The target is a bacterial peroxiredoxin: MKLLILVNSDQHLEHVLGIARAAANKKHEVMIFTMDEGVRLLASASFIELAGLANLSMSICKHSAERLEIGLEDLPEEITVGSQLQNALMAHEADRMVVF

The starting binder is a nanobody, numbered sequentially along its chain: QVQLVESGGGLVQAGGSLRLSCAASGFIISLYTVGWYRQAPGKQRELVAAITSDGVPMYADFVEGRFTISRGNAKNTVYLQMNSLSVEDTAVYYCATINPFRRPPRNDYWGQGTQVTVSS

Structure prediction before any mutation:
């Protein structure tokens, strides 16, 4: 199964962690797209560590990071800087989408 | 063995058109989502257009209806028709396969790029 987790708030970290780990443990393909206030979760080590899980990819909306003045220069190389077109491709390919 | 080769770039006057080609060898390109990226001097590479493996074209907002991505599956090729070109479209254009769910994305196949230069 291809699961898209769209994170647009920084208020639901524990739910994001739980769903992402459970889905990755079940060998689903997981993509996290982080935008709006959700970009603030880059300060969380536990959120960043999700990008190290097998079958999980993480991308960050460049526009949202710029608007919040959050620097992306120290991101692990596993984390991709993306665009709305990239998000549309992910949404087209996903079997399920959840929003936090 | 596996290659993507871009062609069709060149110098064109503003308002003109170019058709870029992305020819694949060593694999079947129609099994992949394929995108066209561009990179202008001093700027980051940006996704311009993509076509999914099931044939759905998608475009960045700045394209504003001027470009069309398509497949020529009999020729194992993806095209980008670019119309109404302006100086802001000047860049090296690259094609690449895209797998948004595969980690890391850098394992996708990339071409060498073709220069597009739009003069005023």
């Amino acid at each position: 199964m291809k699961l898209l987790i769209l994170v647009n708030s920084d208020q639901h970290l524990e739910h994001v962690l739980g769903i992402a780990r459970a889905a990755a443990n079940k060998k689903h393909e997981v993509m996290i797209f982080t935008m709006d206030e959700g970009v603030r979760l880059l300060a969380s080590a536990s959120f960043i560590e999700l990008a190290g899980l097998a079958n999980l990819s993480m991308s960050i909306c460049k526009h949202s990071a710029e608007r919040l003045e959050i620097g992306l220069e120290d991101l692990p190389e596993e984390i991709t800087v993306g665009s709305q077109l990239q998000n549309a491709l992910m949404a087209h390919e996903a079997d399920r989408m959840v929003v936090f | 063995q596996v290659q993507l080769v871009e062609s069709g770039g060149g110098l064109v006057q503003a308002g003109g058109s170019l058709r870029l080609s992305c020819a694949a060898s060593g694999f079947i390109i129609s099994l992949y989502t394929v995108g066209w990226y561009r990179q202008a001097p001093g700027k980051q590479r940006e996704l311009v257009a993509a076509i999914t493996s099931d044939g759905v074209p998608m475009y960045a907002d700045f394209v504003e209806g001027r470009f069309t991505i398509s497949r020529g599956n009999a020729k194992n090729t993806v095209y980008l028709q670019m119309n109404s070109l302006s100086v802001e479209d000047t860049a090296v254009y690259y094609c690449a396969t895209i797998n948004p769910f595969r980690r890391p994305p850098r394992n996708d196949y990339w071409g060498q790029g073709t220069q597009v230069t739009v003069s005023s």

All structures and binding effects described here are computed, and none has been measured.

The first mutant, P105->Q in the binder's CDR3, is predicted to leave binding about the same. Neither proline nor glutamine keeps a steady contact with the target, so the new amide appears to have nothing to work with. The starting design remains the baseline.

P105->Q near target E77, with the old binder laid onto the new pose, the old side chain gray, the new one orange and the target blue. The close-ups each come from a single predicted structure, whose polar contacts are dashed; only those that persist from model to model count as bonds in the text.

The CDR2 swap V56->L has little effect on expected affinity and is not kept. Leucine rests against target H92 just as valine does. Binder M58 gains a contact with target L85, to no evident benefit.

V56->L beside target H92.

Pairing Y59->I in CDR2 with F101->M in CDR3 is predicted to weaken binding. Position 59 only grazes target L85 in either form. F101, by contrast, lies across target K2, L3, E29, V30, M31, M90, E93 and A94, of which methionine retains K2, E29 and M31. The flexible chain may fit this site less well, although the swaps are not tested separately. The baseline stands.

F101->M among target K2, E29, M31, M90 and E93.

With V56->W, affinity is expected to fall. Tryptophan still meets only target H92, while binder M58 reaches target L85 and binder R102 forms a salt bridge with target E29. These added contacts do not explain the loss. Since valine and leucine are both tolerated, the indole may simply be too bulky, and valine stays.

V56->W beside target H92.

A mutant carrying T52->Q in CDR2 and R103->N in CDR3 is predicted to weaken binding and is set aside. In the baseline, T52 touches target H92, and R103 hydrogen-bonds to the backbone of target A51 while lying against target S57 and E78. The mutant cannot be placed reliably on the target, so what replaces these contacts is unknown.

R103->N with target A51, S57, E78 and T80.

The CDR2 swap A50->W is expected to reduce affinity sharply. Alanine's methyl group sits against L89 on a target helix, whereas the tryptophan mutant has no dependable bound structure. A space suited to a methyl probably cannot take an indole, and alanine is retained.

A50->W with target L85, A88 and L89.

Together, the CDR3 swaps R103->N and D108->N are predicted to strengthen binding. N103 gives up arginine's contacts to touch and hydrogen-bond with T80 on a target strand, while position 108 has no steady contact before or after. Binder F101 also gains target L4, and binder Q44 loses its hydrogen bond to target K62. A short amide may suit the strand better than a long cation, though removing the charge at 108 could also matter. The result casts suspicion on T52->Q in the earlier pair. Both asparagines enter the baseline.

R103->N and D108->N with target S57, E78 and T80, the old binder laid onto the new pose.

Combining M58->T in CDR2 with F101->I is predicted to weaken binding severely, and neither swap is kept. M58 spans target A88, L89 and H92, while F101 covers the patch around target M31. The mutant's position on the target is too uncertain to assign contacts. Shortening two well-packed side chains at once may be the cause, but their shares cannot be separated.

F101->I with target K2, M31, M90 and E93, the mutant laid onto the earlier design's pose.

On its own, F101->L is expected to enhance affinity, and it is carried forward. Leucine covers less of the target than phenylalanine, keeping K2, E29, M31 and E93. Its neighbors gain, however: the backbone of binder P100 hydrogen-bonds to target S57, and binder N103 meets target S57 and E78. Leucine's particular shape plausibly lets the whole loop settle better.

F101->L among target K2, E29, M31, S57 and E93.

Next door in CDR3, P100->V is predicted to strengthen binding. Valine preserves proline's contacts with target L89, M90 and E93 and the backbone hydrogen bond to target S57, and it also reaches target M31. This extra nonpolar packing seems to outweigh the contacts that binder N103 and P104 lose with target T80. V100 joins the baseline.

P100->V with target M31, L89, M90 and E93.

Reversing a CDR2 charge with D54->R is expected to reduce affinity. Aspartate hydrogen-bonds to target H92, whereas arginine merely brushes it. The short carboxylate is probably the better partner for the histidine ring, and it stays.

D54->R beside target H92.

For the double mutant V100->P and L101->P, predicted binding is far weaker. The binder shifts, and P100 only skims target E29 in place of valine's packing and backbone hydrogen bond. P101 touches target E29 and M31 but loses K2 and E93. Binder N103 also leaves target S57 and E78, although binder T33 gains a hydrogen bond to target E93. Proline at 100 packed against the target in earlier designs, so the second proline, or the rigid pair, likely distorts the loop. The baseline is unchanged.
* * * * *
■ **EXERCISE DESCRIPTION**
Beginning at the line with "Reversing a CDR2" and stopping after the line with "D54->R beside target H92.", please write out every line of the data above exactly and nothing else.

■ **REPLY**
Reversing a CDR2 charge with D54->R is expected to reduce affinity. Aspartate hydrogen-bonds to target H92, whereas arginine merely brushes it. The short carboxylate is probably the better partner for the histidine ring, and it stays.

D54->R beside target H92.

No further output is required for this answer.